The Oxbow Partners View
For now, both the ‘best-of-breed’ and the ‘turnkey’ approaches to tech transformation have their adherents.
Andrew makes a compelling point – insurers want the benefits of multiple solutions, but not to manage all the integration that goes along with this. We have often heard from clients that have mitigated a full ‘best-of-breed’ strategy because it turned out to be a lot more complex than expected to link up all the moving parts.
When we last spoke to Concirrus, for our 2019 Impact 25 report, they already boasted key partnerships with major players in the marine line of business. Since then there has been a surge of specialty data and analytics solutions that have each cornered sizeable market shares in their own specialty niches – Cybercube in cyber portfolios; DQPro in data assurance; and of course Concirrus in marine. As Andrew notes for Quest, the natural next step for such providers is to expand implementations into new specialty lines.

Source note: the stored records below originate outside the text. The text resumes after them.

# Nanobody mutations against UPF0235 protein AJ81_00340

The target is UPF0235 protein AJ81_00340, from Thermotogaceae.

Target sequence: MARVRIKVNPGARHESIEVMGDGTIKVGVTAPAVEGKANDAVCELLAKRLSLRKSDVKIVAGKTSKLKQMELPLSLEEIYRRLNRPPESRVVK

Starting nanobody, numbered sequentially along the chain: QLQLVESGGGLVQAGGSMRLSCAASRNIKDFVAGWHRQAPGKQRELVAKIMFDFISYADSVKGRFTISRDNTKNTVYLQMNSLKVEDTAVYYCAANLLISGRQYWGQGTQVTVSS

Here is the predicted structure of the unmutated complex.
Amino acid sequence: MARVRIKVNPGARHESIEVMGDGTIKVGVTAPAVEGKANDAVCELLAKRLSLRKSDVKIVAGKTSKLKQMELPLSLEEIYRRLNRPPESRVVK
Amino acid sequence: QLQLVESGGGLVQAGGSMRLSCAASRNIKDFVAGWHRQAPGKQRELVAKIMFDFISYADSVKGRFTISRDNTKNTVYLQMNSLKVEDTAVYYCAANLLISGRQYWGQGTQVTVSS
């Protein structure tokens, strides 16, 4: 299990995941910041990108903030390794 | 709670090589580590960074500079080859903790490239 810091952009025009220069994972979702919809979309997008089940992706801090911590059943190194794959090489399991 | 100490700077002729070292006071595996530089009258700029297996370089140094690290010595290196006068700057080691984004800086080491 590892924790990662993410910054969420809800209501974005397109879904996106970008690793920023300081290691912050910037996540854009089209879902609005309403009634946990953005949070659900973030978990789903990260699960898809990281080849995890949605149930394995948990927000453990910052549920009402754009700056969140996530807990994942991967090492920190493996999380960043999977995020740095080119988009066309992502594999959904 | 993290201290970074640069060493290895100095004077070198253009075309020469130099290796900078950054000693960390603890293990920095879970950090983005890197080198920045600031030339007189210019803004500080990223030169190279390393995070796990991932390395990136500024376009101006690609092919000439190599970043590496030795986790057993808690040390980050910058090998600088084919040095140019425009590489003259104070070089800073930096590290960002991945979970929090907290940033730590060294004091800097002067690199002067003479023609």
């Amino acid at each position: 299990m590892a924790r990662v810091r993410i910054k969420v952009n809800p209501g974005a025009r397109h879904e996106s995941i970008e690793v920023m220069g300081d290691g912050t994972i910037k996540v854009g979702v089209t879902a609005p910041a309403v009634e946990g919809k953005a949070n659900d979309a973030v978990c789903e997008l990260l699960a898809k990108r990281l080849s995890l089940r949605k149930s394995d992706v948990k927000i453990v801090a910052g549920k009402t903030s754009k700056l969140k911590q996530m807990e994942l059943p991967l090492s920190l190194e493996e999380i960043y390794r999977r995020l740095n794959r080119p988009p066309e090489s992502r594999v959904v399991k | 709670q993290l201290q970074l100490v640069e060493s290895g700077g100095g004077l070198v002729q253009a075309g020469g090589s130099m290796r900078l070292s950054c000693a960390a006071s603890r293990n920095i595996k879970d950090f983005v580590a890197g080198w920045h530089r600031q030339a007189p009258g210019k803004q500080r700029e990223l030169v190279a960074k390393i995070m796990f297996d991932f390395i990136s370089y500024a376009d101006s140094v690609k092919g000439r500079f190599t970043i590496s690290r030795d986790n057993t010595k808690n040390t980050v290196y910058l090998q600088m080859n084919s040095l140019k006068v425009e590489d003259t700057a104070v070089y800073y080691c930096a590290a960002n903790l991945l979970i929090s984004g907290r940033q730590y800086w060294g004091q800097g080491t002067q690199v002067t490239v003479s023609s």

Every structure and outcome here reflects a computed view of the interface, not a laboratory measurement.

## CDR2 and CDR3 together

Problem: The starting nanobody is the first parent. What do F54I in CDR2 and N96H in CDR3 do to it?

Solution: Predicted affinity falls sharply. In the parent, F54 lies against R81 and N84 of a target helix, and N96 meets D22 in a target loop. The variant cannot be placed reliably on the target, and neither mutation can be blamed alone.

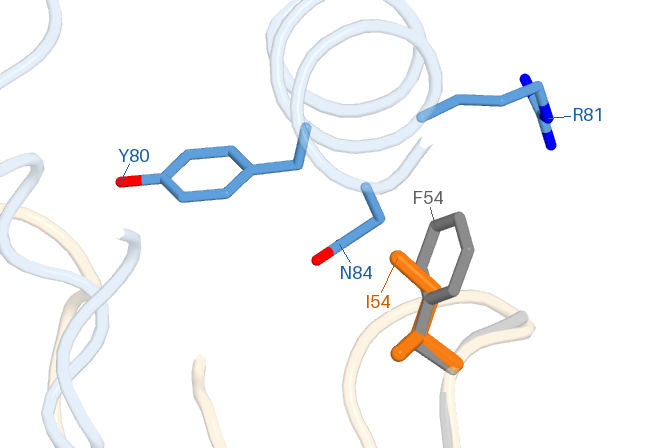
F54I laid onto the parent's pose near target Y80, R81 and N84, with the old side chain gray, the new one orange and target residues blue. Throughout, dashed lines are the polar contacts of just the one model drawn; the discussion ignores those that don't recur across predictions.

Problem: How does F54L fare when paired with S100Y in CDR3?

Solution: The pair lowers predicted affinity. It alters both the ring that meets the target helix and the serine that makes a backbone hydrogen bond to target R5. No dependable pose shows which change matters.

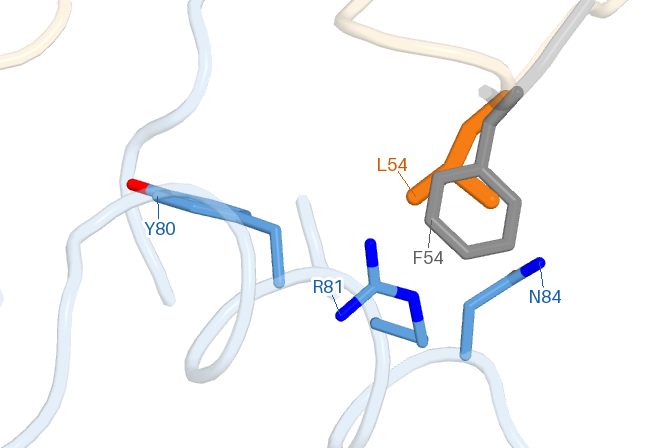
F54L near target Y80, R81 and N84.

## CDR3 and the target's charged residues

Pulling this off has traditionally been a challenge for both insurer and provider. Many insurers, especially in specialty lines, still insist that their products’ esoteric tech requirements cannot be met by cross-industry or even cross line-of-business platforms – even as other industries adopt this very approach. These buyers must now decide between the old, ‘safe’ route, and the potentially riskier option of selecting line-agnostic solutions that can give them access to best-of-breed analytics. For niche lines of business especially, insurers may find themselves waiting a long time for the solution that’s ‘just right’.
Of course, Concirrus’ release of Quest Automotive is a promising sign. Even more encouraging is the uptake across new lines of business within their existing client base. With what Andrew calls a ‘ready to buy’ model, coupled with capability across all specialty markets, Concirrus will be one to watch as insurers adapt to the changing paradigms in tech transformation.